O'Dowd, McDonnell, McSweeney
Roslee Castle
The tower house on the pier was built in 1207 for Oliver McDonnell, a McDonnell of the Isles who came south to Sligo to marry into the O'Dowd chieftaincy. The McSweeneys — gallowglass families brought in from Donegal — held it later as under-chiefs of Tireragh, on and off through to the 1641 rebellion. By the late twentieth century it was crumbling into the sea. The locals formed a Save The Castle Fund in the 1980s, did the repair work themselves, and that is the only reason it is still standing.
Fionn's argument with himself
The Split Rock
A glacial erratic the size of a small house sits in a field a mile south of the village, split clean down the middle. The geology is straightforward — the last ice sheet dropped it here and frost finished the job. The folklore is better. Fionn MacCumhaill was throwing stones from the top of the Ox Mountains in a giants' contest; his cast came up short of the sea; he leapt down, drew his sword and split the rock in temper. Local tradition says if you walk through the crack three times it will close on you. Most visitors walk through it once.
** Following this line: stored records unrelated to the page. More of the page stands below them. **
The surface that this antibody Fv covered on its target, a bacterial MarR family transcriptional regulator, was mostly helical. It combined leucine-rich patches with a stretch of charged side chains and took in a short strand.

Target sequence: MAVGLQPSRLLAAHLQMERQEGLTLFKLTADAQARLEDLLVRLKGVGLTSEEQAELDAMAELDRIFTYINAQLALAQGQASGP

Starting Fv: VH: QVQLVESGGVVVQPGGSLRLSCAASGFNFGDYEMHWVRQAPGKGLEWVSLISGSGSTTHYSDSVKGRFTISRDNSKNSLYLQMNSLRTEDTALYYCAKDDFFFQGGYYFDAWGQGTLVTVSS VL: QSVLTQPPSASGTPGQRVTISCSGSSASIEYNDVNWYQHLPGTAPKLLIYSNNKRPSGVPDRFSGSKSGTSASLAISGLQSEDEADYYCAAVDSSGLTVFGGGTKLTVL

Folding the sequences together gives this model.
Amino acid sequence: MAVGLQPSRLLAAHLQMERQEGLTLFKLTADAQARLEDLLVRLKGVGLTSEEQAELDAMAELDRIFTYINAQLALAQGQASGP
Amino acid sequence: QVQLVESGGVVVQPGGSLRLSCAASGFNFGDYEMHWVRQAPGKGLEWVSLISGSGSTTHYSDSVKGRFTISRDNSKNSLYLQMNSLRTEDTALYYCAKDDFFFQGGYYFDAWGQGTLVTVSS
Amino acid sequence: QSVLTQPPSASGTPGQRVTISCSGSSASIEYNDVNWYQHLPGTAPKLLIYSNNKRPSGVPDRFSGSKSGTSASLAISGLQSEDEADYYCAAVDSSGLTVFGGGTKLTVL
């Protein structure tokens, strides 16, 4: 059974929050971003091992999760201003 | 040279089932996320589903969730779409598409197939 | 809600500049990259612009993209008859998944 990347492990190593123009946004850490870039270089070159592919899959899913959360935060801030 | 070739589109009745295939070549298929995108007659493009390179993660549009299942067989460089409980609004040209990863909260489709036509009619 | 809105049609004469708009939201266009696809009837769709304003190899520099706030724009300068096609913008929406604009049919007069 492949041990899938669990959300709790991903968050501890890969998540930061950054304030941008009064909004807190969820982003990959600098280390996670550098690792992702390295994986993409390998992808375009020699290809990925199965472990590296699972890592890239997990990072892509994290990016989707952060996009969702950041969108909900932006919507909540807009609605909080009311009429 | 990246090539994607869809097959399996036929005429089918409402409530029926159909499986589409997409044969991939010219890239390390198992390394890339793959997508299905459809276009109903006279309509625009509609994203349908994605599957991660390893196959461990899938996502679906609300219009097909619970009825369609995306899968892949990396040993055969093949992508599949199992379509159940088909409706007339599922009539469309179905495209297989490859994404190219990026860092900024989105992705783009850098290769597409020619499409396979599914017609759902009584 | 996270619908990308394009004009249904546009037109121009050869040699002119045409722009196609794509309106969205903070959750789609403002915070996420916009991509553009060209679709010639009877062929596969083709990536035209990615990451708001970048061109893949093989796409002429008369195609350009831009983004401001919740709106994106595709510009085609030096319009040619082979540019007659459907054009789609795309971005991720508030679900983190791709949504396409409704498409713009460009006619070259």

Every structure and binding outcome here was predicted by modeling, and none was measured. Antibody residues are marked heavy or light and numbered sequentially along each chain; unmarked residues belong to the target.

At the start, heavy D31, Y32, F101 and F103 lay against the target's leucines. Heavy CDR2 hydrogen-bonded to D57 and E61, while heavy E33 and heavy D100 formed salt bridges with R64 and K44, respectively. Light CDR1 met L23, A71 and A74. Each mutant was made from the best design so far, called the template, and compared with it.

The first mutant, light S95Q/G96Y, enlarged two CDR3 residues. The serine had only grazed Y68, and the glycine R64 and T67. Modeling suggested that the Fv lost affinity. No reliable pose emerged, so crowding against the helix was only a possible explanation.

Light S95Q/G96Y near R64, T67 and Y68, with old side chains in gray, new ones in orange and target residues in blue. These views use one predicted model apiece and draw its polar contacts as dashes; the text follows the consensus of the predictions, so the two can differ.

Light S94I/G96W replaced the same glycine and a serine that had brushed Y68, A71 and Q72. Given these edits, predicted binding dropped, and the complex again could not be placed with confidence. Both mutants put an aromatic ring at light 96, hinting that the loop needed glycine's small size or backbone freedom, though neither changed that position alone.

A spate river running through
The Easkey salmon
The Easkey is a short spate river — about twelve miles from Lough Easkey in the Ox Mountains down to the sea — and it runs hard after rain. The Easky Anglers' Association keeps the salmon and sea-trout fishery going. Season is short, the river is rod-only, and on a fresh river day the village is half full of men in chest waders walking up and down the bridge wondering whether to start.